Records from a data collection:

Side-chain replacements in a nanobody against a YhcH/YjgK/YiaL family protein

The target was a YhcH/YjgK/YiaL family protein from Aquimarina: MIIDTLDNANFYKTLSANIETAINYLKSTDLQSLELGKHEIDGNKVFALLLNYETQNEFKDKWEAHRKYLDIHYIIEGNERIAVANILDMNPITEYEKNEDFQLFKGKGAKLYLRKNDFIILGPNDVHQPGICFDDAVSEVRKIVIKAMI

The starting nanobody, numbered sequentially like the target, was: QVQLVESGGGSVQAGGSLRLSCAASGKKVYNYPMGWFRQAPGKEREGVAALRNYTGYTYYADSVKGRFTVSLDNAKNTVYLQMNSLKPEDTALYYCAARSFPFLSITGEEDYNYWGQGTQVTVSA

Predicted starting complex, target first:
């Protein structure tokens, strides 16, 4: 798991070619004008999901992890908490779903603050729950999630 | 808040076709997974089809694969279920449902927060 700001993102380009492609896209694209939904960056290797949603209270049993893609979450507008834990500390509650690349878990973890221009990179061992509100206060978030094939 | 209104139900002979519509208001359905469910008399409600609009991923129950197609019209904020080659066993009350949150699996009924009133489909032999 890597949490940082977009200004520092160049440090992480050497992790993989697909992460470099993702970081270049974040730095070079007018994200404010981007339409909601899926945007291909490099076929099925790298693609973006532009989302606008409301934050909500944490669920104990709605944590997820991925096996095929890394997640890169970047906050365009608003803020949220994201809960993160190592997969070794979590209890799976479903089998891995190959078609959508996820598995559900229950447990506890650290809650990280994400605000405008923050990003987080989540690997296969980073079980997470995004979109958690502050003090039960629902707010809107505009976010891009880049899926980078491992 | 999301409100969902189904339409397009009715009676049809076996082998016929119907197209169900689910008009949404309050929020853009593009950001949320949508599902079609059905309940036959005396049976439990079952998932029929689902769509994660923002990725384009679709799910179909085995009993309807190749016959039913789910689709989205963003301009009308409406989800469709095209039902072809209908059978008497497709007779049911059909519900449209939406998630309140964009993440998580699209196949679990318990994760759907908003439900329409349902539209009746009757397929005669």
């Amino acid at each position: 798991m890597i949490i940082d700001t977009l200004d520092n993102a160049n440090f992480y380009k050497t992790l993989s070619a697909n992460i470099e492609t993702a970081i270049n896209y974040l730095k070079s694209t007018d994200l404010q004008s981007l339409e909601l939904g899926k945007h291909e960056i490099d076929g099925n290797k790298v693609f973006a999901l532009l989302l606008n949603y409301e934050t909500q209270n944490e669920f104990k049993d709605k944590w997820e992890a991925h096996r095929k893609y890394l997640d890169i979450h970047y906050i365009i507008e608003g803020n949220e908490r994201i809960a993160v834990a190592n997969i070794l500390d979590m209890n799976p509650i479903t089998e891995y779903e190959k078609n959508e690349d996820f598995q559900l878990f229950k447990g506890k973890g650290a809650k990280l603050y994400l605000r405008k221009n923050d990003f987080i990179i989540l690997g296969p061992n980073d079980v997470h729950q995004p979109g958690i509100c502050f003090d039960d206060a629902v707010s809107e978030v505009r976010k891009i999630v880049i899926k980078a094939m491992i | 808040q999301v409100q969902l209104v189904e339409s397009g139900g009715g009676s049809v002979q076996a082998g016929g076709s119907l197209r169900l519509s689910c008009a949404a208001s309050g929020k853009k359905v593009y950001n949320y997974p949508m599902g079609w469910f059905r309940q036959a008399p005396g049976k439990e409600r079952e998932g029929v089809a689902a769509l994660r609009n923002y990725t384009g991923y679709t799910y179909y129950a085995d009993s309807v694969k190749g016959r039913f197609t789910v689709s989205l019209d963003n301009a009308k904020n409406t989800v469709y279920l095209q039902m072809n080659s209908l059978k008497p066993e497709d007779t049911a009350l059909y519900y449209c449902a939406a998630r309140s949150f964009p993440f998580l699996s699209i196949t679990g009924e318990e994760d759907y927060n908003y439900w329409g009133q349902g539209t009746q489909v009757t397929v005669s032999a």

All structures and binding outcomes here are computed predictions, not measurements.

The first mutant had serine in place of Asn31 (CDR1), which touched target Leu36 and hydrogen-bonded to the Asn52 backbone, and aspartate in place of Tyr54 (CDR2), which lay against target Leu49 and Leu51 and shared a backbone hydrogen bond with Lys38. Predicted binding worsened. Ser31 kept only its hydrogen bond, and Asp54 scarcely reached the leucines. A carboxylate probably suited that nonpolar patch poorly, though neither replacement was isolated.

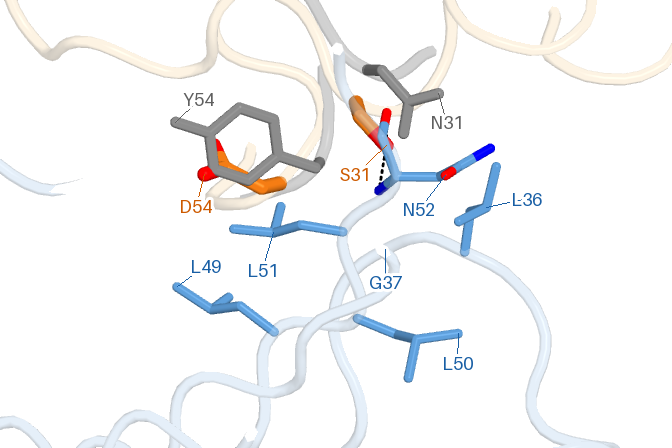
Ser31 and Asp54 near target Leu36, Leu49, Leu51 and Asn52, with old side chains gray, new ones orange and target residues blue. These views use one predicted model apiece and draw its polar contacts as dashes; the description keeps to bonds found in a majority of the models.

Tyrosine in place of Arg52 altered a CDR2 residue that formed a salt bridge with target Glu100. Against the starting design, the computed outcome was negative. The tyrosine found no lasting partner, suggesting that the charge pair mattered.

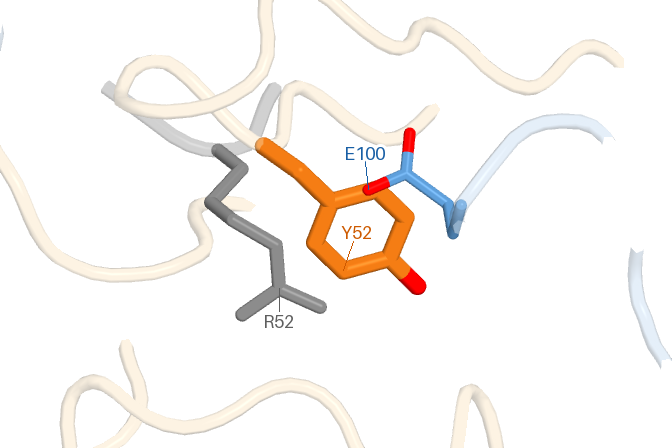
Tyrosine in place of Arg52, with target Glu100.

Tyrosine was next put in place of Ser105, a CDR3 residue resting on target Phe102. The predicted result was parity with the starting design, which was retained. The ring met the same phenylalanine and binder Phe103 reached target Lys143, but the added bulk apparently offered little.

- Exercise details
Starting at the line above that holds "The starting nanobody, numbered" and ending at the line that holds "Predicted starting complex, target", transcribe each line exactly and include no other lines.

- Exercise response
The starting nanobody, numbered sequentially like the target, was: QVQLVESGGGSVQAGGSLRLSCAASGKKVYNYPMGWFRQAPGKEREGVAALRNYTGYTYYADSVKGRFTVSLDNAKNTVYLQMNSLKPEDTALYYCAARSFPFLSITGEEDYNYWGQGTQVTVSA

Predicted starting complex, target first:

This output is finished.